____ SOURCE DATA

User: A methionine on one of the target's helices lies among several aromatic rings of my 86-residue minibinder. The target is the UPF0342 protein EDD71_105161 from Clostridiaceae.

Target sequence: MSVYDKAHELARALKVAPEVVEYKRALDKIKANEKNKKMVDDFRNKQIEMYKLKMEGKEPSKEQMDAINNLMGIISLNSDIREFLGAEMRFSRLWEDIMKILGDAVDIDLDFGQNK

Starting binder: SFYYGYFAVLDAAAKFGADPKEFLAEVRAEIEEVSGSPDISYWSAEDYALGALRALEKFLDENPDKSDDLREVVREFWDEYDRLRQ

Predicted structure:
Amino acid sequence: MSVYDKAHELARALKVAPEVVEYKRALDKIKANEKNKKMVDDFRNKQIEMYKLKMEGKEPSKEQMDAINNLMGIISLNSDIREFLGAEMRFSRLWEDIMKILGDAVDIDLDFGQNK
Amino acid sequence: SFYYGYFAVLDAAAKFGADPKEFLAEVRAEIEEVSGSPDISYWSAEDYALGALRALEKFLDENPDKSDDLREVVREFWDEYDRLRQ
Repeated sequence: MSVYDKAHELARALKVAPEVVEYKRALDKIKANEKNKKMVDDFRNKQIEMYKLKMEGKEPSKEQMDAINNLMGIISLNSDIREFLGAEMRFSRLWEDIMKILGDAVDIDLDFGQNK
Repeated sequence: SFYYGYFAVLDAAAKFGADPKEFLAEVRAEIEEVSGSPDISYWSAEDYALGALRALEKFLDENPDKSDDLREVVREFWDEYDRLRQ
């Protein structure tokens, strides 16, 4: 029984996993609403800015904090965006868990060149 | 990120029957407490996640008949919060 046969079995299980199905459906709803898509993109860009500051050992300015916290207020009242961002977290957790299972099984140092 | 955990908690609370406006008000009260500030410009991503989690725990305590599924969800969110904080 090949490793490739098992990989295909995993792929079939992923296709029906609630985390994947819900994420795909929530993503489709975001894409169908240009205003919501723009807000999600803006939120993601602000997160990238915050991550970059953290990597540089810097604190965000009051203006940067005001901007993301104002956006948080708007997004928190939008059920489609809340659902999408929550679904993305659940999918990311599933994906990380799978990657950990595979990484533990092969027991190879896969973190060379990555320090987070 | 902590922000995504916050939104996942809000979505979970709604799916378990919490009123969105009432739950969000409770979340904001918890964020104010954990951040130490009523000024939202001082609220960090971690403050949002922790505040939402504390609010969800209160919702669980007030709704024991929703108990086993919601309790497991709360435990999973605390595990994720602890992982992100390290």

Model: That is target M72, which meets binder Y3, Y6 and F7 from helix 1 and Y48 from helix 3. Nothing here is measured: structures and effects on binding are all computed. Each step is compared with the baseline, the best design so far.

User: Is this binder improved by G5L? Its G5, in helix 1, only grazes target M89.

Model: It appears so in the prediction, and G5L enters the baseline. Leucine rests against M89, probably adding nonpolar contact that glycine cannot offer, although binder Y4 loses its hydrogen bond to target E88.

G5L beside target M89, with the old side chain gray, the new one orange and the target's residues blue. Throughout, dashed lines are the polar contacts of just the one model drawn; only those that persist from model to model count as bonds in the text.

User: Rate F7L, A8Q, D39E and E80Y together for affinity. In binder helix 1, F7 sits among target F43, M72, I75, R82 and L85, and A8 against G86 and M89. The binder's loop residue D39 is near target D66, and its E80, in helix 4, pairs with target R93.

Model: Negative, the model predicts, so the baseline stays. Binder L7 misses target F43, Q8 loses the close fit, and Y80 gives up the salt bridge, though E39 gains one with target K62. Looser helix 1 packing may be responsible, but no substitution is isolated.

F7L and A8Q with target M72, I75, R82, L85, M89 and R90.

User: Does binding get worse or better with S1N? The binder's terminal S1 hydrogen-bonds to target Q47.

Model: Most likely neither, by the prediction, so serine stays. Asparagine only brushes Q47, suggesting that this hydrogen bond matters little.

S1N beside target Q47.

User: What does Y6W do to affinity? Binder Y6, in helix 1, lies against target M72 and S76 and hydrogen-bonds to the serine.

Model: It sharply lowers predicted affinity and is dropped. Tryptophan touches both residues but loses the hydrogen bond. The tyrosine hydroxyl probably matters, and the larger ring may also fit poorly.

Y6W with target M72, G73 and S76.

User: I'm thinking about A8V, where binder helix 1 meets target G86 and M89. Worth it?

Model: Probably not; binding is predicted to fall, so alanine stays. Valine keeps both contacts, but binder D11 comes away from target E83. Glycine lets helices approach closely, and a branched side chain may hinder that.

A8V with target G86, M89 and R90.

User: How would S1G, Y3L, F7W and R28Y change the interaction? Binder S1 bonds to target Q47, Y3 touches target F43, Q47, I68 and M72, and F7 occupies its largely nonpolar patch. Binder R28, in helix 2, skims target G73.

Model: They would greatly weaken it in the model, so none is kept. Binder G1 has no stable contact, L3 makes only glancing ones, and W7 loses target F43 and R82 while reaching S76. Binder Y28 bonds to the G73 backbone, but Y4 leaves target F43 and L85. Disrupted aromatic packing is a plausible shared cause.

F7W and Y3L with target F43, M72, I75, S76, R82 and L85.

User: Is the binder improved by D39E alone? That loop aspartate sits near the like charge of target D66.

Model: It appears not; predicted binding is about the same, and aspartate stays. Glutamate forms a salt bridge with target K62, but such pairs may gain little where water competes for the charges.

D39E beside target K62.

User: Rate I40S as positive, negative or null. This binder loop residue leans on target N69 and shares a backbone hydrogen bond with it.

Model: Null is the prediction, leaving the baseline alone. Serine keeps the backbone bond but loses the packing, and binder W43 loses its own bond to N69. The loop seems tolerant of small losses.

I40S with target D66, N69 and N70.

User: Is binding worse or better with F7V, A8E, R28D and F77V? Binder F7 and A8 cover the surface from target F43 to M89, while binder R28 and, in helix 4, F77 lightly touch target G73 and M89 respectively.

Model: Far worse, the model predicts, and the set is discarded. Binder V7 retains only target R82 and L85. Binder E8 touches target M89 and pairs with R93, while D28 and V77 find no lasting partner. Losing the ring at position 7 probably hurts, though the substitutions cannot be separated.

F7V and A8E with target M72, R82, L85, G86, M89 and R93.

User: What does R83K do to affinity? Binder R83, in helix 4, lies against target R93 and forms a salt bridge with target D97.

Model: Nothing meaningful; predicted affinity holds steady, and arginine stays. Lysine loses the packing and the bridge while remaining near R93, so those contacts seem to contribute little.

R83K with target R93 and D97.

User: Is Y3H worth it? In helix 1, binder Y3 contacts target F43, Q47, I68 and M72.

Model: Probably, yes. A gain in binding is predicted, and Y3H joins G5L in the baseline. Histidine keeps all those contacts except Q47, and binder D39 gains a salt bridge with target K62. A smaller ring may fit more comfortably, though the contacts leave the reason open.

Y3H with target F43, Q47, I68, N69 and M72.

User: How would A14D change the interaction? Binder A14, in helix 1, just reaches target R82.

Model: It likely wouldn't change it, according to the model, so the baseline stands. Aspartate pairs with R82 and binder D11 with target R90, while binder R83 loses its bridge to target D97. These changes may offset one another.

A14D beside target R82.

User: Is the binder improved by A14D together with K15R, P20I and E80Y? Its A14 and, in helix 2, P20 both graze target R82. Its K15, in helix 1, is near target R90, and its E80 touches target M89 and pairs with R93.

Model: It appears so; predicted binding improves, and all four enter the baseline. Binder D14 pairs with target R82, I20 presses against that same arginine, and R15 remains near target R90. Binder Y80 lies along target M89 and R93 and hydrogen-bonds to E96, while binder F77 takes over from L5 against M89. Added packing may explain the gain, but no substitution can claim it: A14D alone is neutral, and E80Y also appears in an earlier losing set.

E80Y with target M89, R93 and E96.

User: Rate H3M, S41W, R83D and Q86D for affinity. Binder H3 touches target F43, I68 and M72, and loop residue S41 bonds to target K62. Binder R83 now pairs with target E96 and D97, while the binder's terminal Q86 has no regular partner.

________
____ SOURCE DATA

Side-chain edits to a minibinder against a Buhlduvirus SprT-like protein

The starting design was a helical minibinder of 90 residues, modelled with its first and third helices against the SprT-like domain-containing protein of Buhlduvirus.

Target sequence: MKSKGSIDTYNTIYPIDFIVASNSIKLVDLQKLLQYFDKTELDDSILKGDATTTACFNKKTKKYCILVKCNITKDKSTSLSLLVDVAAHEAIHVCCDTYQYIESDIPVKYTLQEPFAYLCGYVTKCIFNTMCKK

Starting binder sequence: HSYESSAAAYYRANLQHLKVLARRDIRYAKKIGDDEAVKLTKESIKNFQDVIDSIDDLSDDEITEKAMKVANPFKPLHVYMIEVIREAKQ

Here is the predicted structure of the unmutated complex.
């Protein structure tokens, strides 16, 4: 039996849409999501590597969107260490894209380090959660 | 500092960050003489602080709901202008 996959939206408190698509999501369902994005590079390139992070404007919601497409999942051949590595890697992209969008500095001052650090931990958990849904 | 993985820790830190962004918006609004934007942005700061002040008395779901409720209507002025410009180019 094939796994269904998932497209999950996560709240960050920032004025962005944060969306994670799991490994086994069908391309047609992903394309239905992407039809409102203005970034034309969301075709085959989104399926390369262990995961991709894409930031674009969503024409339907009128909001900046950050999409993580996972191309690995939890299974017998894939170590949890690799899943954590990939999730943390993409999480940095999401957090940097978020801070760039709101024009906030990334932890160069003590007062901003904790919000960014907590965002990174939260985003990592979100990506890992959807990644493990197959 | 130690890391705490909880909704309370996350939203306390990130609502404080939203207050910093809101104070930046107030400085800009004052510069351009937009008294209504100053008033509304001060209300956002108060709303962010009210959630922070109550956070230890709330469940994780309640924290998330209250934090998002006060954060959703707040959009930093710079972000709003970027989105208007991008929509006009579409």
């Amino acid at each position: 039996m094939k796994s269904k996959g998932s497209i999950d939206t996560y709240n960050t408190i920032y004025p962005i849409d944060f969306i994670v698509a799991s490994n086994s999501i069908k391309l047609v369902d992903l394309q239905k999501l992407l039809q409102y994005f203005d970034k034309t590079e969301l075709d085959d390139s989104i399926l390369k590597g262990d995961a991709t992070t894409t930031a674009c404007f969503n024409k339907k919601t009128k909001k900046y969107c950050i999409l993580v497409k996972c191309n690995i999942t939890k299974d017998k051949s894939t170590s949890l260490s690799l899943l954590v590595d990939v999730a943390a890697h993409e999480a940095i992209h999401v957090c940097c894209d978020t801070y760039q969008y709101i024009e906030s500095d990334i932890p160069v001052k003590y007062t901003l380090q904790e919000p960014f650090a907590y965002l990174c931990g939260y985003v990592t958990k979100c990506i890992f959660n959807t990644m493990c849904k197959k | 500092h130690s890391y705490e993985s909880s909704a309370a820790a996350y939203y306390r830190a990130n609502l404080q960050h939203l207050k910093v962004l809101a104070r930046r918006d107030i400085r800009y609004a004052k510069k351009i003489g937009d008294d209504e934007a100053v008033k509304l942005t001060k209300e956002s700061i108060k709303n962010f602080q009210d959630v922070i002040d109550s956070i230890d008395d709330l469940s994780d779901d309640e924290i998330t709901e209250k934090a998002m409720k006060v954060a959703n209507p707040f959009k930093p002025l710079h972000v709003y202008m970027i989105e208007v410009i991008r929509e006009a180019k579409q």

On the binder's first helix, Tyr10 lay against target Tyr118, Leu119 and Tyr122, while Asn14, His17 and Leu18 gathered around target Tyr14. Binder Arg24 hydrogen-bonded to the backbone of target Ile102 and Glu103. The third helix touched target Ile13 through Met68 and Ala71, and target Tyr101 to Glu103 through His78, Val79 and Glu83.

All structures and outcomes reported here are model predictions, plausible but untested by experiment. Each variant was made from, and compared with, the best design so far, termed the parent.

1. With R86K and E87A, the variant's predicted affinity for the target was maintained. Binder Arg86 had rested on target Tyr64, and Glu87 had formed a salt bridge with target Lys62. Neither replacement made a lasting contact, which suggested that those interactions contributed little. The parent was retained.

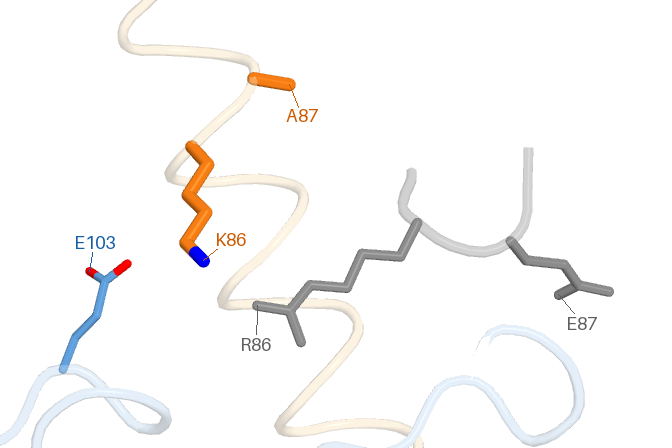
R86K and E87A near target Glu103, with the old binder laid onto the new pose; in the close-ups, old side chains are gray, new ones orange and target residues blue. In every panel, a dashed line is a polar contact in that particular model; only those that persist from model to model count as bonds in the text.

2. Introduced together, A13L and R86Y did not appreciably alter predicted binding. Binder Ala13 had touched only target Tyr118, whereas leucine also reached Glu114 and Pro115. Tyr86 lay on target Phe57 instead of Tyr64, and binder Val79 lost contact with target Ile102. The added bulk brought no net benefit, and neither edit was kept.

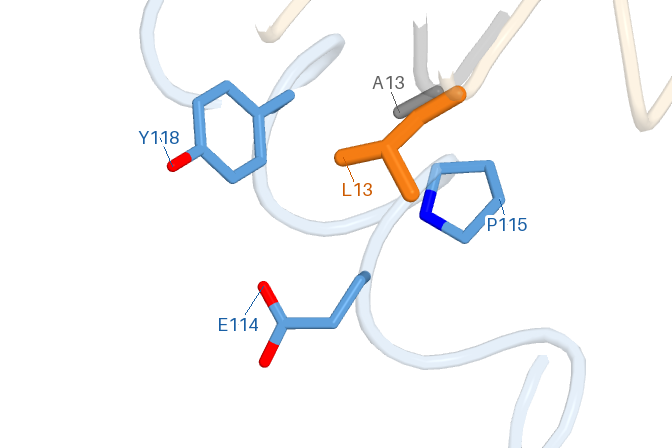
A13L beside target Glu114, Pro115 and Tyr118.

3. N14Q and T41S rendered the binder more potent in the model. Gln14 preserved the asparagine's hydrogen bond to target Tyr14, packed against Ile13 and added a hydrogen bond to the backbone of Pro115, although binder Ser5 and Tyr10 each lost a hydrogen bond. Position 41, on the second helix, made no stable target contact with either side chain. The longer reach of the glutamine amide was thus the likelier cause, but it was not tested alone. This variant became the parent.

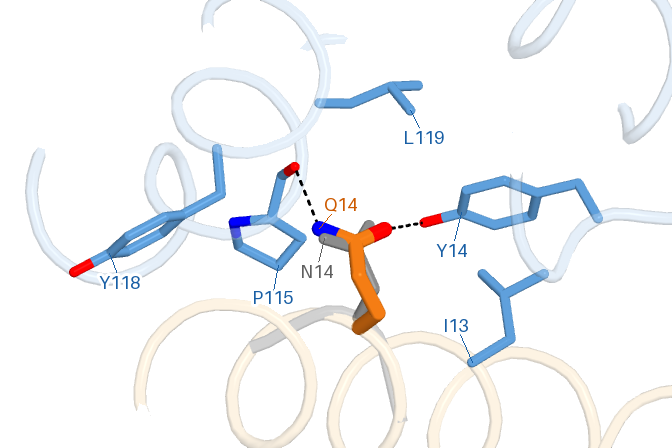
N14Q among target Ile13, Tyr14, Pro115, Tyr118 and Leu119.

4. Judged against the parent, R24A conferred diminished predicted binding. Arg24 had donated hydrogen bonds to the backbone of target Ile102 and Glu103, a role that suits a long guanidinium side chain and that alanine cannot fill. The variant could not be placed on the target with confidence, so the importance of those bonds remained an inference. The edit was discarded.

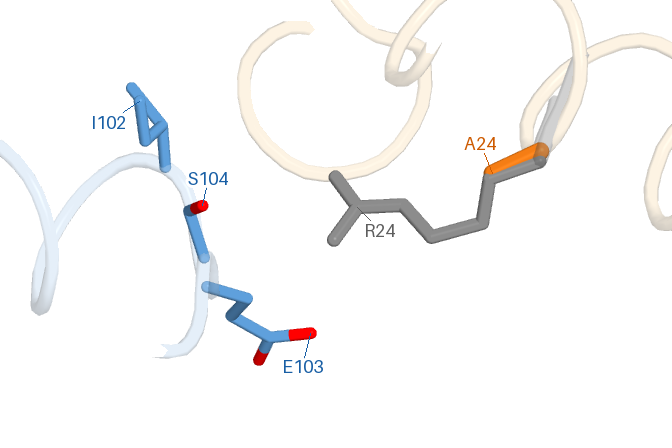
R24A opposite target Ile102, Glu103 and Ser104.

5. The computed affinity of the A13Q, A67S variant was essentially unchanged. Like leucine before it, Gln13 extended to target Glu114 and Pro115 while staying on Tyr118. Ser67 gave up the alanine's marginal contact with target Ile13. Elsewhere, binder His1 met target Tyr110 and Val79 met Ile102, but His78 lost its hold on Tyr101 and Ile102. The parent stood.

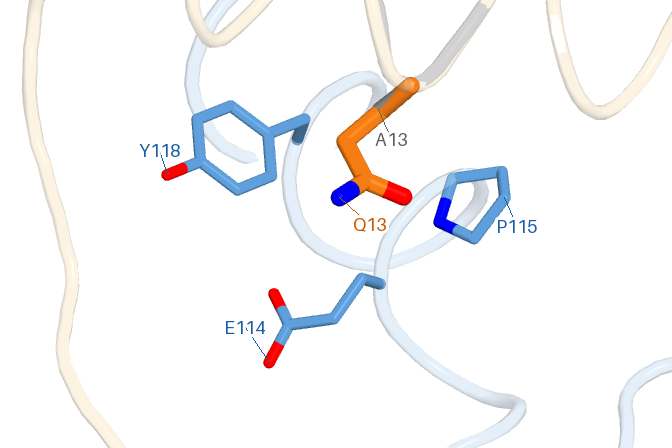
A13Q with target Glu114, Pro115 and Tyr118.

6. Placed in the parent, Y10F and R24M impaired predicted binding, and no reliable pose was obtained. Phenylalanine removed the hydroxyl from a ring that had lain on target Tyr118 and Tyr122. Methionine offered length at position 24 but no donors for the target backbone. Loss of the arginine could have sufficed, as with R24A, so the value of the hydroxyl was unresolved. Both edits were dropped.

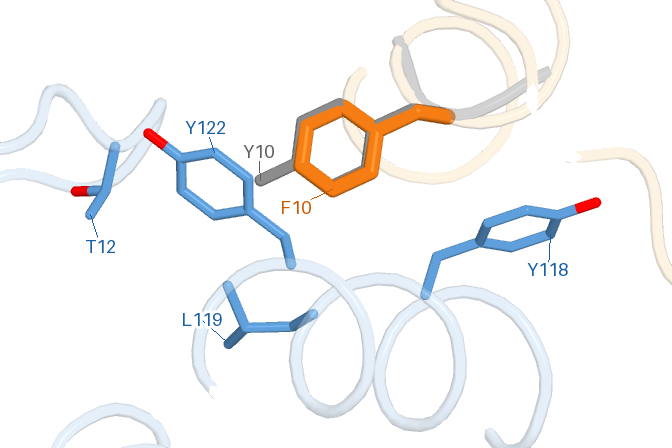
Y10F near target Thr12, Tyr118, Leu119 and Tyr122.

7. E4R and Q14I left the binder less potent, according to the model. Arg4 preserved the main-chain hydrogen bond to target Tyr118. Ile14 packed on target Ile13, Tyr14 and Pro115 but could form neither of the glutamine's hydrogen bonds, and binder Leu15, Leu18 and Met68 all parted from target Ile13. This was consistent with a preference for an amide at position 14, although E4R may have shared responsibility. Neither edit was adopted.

________

WHAT YOU HAVE TO DO
Copy out each line from the preceding entries that mentions the word "sits".

EXERCISE RESPONSE
User: Rate F7L, A8Q, D39E and E80Y together for affinity. In binder helix 1, F7 sits among target F43, M72, I75, R82 and L85, and A8 against G86 and M89. The binder's loop residue D39 is near target D66, and its E80, in helix 4, pairs with target R93.
User: Is the binder improved by D39E alone? That loop aspartate sits near the like charge of target D66.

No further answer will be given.